→ Supplied records:
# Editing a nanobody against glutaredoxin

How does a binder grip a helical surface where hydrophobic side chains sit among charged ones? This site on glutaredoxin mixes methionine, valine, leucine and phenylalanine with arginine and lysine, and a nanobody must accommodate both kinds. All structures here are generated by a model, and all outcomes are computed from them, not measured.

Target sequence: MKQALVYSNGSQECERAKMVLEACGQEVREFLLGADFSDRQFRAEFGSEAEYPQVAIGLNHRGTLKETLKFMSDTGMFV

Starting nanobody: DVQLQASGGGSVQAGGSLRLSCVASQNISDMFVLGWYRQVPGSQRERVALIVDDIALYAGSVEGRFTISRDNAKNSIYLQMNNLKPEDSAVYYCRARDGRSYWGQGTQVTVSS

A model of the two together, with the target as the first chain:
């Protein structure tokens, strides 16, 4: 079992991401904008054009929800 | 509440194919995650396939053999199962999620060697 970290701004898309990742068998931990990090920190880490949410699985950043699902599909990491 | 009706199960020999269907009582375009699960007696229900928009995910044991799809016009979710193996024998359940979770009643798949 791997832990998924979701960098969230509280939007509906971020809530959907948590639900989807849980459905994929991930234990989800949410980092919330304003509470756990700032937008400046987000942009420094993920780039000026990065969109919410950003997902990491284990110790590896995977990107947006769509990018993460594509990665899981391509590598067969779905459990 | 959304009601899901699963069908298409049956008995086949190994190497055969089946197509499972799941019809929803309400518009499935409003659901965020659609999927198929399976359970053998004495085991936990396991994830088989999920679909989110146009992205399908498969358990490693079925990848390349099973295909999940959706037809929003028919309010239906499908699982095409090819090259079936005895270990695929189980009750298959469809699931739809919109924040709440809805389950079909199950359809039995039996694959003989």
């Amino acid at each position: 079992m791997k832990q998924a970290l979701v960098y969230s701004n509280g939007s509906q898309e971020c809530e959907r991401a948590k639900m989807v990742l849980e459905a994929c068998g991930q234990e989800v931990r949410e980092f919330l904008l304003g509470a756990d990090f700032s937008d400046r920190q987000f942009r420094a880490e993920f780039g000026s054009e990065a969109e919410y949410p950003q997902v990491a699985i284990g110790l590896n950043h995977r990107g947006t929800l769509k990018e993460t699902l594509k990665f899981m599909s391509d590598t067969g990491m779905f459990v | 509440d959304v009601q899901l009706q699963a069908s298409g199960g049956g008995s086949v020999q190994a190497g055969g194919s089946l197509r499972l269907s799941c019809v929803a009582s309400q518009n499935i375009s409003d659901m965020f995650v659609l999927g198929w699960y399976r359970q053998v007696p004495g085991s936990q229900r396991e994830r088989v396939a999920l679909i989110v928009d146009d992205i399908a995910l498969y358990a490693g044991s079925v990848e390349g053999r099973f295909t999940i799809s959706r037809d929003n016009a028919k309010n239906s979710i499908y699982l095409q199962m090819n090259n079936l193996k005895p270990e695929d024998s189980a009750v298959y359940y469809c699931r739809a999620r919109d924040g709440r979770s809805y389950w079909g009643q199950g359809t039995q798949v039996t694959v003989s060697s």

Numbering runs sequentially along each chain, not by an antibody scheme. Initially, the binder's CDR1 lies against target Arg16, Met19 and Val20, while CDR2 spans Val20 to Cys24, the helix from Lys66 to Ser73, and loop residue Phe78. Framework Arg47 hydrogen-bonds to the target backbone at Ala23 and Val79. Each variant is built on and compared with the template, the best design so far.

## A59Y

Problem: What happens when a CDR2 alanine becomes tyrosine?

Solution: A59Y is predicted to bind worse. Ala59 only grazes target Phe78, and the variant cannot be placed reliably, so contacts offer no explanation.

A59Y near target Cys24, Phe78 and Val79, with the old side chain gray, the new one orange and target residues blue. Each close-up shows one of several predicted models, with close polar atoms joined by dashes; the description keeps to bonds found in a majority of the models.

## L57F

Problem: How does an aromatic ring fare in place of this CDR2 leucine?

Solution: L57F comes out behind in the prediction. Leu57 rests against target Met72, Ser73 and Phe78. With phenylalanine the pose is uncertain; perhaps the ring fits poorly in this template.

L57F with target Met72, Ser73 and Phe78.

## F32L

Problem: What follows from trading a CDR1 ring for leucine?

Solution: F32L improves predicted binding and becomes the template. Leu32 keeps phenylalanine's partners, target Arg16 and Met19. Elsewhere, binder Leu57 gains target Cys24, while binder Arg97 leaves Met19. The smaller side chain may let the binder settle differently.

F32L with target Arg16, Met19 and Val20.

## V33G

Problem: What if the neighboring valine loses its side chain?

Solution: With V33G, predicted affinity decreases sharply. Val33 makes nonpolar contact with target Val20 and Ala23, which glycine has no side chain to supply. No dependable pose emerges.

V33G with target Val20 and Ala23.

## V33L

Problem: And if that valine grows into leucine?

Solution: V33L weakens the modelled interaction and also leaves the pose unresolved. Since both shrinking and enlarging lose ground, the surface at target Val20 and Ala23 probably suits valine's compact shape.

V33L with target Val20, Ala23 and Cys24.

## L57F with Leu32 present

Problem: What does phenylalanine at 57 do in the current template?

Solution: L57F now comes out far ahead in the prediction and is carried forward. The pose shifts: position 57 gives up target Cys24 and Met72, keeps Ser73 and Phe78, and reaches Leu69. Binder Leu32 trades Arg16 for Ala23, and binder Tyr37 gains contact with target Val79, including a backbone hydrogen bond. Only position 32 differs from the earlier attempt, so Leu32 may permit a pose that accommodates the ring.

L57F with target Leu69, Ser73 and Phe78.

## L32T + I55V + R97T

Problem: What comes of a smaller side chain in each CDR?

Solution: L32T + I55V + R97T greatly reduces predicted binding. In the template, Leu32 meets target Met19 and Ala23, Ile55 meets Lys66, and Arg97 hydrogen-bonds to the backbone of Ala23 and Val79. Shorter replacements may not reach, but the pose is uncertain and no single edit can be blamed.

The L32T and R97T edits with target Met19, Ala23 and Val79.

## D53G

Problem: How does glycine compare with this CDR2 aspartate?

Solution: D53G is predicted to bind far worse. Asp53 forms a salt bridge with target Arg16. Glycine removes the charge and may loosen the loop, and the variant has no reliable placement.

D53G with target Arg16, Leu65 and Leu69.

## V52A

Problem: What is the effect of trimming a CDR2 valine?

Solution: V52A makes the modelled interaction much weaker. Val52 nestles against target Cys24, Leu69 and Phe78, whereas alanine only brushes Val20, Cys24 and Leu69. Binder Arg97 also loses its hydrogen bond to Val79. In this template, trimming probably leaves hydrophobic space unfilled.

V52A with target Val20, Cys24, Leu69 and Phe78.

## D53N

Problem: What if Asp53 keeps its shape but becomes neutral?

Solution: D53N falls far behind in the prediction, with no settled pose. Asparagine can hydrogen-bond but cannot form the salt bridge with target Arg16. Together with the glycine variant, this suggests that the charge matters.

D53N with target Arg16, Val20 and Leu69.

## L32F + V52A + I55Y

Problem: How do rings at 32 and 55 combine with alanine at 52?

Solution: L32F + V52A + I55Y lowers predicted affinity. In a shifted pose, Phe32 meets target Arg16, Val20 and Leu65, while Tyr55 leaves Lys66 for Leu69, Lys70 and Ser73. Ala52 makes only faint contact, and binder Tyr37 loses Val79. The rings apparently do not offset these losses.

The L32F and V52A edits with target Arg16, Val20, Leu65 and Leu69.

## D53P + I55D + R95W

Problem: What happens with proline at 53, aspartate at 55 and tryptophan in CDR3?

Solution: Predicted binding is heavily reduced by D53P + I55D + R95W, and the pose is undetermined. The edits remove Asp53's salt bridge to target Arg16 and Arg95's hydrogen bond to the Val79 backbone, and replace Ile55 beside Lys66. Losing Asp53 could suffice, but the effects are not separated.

→ What the task asks: The count alone is wanted: how many lines above hold the string "shape"?

→ Written reply: 2